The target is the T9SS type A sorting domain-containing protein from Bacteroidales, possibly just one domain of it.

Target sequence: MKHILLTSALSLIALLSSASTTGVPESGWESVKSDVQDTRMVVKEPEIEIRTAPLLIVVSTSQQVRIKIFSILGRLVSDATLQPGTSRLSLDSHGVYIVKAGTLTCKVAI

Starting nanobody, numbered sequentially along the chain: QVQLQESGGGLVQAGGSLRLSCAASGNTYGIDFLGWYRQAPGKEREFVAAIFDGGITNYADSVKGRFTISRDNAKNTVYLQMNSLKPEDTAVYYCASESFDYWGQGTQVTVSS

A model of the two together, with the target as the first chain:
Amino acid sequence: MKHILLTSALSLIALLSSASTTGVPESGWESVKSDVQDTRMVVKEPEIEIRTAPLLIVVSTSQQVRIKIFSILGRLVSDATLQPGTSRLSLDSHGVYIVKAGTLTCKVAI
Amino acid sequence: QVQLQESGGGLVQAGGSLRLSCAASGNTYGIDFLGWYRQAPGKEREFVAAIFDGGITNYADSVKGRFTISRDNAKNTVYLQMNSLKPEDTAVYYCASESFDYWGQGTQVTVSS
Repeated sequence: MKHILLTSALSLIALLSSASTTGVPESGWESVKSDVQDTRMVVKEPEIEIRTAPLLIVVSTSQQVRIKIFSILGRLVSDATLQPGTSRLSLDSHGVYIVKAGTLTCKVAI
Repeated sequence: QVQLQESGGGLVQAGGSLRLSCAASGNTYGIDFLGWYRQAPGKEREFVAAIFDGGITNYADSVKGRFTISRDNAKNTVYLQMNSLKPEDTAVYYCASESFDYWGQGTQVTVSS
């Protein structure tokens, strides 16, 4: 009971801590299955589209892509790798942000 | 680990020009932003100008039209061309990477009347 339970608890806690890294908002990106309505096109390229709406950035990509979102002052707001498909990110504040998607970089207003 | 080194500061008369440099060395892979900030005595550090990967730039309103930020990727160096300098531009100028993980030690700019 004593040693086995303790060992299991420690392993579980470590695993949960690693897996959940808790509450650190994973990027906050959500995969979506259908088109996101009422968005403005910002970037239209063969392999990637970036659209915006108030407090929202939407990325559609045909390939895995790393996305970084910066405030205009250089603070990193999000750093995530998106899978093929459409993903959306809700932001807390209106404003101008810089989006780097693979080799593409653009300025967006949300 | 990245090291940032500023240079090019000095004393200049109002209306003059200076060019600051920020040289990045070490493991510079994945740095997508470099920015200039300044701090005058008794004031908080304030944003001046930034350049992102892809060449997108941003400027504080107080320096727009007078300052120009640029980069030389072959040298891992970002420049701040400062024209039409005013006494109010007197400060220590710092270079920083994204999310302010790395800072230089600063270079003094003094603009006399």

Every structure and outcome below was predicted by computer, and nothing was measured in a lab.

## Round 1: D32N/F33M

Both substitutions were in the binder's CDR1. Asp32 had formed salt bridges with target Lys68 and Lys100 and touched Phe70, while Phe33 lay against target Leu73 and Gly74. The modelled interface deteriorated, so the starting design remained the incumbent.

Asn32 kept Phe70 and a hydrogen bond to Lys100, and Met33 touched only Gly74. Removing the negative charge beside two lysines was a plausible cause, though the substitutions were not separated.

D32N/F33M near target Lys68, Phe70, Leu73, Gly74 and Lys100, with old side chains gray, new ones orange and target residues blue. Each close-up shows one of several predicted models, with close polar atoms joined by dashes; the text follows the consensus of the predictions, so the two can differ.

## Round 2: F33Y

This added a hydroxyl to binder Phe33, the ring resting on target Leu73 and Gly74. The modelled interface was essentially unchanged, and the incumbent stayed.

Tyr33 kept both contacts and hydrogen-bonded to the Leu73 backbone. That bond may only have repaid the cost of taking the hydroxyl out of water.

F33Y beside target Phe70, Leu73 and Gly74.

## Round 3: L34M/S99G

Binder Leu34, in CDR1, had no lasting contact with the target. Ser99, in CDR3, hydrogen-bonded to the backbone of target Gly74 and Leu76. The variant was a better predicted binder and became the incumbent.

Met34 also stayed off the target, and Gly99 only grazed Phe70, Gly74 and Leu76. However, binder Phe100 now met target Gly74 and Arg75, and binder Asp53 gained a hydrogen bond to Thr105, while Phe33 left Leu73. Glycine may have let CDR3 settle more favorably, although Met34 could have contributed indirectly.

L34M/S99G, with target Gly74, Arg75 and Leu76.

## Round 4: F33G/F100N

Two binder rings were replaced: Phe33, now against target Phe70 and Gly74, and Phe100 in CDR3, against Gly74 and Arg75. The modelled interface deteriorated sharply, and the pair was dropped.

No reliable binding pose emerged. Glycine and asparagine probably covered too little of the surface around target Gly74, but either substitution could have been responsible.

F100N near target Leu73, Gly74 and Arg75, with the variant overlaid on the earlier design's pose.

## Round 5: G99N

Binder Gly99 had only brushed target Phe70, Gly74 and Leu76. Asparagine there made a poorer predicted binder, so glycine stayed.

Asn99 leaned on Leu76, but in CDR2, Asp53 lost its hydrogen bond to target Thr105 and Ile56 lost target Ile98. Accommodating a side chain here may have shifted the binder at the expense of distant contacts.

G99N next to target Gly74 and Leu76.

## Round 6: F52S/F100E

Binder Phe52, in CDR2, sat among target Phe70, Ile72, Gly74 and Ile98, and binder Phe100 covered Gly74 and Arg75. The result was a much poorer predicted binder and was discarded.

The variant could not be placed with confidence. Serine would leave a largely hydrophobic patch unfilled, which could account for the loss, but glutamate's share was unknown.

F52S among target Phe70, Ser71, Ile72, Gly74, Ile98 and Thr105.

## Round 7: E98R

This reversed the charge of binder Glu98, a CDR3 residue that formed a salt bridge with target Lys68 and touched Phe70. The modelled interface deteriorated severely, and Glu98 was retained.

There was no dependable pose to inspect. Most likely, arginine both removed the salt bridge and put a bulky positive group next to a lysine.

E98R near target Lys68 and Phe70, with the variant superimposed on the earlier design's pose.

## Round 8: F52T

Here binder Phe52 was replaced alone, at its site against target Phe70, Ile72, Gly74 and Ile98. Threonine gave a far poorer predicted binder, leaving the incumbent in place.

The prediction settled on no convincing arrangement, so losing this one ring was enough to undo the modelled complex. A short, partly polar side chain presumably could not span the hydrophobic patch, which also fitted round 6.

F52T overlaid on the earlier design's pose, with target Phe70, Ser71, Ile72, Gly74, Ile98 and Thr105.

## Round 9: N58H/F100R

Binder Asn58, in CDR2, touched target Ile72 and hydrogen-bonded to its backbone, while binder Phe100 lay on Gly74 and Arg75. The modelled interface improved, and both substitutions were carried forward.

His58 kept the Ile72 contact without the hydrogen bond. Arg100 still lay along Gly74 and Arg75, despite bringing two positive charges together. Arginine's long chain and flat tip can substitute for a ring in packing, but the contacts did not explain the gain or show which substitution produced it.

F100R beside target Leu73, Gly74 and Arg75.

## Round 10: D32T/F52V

**Task directions**
The answer is a number only: how many lines of the data above include "formed"?

**Answer section**
2